**EXERCISE**
Give the records once more, exactly as they stand.
== Segment start ==
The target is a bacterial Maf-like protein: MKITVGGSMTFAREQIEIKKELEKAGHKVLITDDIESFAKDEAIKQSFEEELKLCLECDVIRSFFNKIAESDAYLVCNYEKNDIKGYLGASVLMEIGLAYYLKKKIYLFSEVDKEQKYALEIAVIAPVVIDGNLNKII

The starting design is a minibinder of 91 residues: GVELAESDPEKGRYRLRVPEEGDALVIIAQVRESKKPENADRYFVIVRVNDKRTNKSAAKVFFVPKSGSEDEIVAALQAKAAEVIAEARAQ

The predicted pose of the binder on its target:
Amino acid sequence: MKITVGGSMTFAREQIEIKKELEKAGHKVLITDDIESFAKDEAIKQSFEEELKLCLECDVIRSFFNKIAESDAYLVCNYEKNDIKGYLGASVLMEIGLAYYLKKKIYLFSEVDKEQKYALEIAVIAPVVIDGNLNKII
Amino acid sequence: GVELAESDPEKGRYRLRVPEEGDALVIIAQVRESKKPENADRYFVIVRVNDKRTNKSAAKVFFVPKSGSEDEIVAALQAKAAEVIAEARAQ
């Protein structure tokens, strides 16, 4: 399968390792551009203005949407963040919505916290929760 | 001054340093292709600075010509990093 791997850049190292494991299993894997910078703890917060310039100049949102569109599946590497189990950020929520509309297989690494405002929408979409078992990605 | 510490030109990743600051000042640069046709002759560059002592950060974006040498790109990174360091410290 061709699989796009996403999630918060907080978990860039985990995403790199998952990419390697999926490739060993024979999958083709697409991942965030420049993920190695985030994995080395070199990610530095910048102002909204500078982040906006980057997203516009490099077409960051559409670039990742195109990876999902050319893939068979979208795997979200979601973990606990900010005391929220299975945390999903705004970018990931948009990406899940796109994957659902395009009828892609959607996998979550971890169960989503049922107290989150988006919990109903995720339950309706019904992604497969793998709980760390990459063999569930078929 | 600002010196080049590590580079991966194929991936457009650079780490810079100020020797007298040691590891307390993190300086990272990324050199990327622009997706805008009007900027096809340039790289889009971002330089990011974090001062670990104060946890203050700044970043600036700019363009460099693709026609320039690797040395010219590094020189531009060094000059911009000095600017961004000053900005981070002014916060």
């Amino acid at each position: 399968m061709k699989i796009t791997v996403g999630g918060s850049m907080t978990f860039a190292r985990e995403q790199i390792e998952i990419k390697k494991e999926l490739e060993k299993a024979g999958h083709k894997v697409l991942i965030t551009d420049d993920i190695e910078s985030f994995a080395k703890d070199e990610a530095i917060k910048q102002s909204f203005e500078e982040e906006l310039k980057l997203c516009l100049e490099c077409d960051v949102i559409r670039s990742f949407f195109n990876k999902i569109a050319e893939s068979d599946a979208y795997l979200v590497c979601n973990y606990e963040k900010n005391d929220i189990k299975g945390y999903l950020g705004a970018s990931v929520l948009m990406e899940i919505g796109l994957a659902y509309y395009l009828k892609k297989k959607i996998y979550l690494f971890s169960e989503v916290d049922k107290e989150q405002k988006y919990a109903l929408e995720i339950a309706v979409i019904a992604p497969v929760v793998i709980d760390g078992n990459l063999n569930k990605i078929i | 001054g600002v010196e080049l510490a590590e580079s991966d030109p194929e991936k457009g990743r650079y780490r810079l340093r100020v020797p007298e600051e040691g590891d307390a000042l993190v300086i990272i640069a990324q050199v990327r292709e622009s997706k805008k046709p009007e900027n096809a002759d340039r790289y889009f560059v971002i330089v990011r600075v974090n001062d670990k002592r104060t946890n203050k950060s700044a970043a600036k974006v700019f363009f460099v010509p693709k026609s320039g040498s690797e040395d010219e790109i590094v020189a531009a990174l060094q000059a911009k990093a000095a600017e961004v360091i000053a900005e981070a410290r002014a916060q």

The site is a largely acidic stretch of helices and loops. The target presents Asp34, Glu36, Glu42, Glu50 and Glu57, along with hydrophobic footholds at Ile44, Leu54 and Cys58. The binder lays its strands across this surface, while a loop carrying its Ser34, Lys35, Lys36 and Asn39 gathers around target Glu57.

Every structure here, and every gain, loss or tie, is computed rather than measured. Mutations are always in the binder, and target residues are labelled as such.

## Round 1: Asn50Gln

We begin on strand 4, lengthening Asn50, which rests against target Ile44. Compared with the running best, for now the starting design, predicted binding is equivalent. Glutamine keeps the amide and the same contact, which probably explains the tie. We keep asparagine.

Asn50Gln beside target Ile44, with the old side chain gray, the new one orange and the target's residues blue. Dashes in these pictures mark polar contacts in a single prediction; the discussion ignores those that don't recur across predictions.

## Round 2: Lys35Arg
== Segment end ==
**ANSWER TO THE PROBLEM**
The target is a bacterial Maf-like protein: MKITVGGSMTFAREQIEIKKELEKAGHKVLITDDIESFAKDEAIKQSFEEELKLCLECDVIRSFFNKIAESDAYLVCNYEKNDIKGYLGASVLMEIGLAYYLKKKIYLFSEVDKEQKYALEIAVIAPVVIDGNLNKII

The starting design is a minibinder of 91 residues: GVELAESDPEKGRYRLRVPEEGDALVIIAQVRESKKPENADRYFVIVRVNDKRTNKSAAKVFFVPKSGSEDEIVAALQAKAAEVIAEARAQ

The predicted pose of the binder on its target:
Amino acid sequence: MKITVGGSMTFAREQIEIKKELEKAGHKVLITDDIESFAKDEAIKQSFEEELKLCLECDVIRSFFNKIAESDAYLVCNYEKNDIKGYLGASVLMEIGLAYYLKKKIYLFSEVDKEQKYALEIAVIAPVVIDGNLNKII
Amino acid sequence: GVELAESDPEKGRYRLRVPEEGDALVIIAQVRESKKPENADRYFVIVRVNDKRTNKSAAKVFFVPKSGSEDEIVAALQAKAAEVIAEARAQ
């Protein structure tokens, strides 16, 4: 399968390792551009203005949407963040919505916290929760 | 001054340093292709600075010509990093 791997850049190292494991299993894997910078703890917060310039100049949102569109599946590497189990950020929520509309297989690494405002929408979409078992990605 | 510490030109990743600051000042640069046709002759560059002592950060974006040498790109990174360091410290 061709699989796009996403999630918060907080978990860039985990995403790199998952990419390697999926490739060993024979999958083709697409991942965030420049993920190695985030994995080395070199990610530095910048102002909204500078982040906006980057997203516009490099077409960051559409670039990742195109990876999902050319893939068979979208795997979200979601973990606990900010005391929220299975945390999903705004970018990931948009990406899940796109994957659902395009009828892609959607996998979550971890169960989503049922107290989150988006919990109903995720339950309706019904992604497969793998709980760390990459063999569930078929 | 600002010196080049590590580079991966194929991936457009650079780490810079100020020797007298040691590891307390993190300086990272990324050199990327622009997706805008009007900027096809340039790289889009971002330089990011974090001062670990104060946890203050700044970043600036700019363009460099693709026609320039690797040395010219590094020189531009060094000059911009000095600017961004000053900005981070002014916060």
């Amino acid at each position: 399968m061709k699989i796009t791997v996403g999630g918060s850049m907080t978990f860039a190292r985990e995403q790199i390792e998952i990419k390697k494991e999926l490739e060993k299993a024979g999958h083709k894997v697409l991942i965030t551009d420049d993920i190695e910078s985030f994995a080395k703890d070199e990610a530095i917060k910048q102002s909204f203005e500078e982040e906006l310039k980057l997203c516009l100049e490099c077409d960051v949102i559409r670039s990742f949407f195109n990876k999902i569109a050319e893939s068979d599946a979208y795997l979200v590497c979601n973990y606990e963040k900010n005391d929220i189990k299975g945390y999903l950020g705004a970018s990931v929520l948009m990406e899940i919505g796109l994957a659902y509309y395009l009828k892609k297989k959607i996998y979550l690494f971890s169960e989503v916290d049922k107290e989150q405002k988006y919990a109903l929408e995720i339950a309706v979409i019904a992604p497969v929760v793998i709980d760390g078992n990459l063999n569930k990605i078929i | 001054g600002v010196e080049l510490a590590e580079s991966d030109p194929e991936k457009g990743r650079y780490r810079l340093r100020v020797p007298e600051e040691g590891d307390a000042l993190v300086i990272i640069a990324q050199v990327r292709e622009s997706k805008k046709p009007e900027n096809a002759d340039r790289y889009f560059v971002i330089v990011r600075v974090n001062d670990k002592r104060t946890n203050k950060s700044a970043a600036k974006v700019f363009f460099v010509p693709k026609s320039g040498s690797e040395d010219e790109i590094v020189a531009a990174l060094q000059a911009k990093a000095a600017e961004v360091i000053a900005e981070a410290r002014a916060q």

The site is a largely acidic stretch of helices and loops. The target presents Asp34, Glu36, Glu42, Glu50 and Glu57, along with hydrophobic footholds at Ile44, Leu54 and Cys58. The binder lays its strands across this surface, while a loop carrying its Ser34, Lys35, Lys36 and Asn39 gathers around target Glu57.

Every structure here, and every gain, loss or tie, is computed rather than measured. Mutations are always in the binder, and target residues are labelled as such.

## Round 1: Asn50Gln

We begin on strand 4, lengthening Asn50, which rests against target Ile44. Compared with the running best, for now the starting design, predicted binding is equivalent. Glutamine keeps the amide and the same contact, which probably explains the tie. We keep asparagine.

Asn50Gln beside target Ile44, with the old side chain gray, the new one orange and the target's residues blue. Dashes in these pictures mark polar contacts in a single prediction; the discussion ignores those that don't recur across predictions.

## Round 2: Lys35Arg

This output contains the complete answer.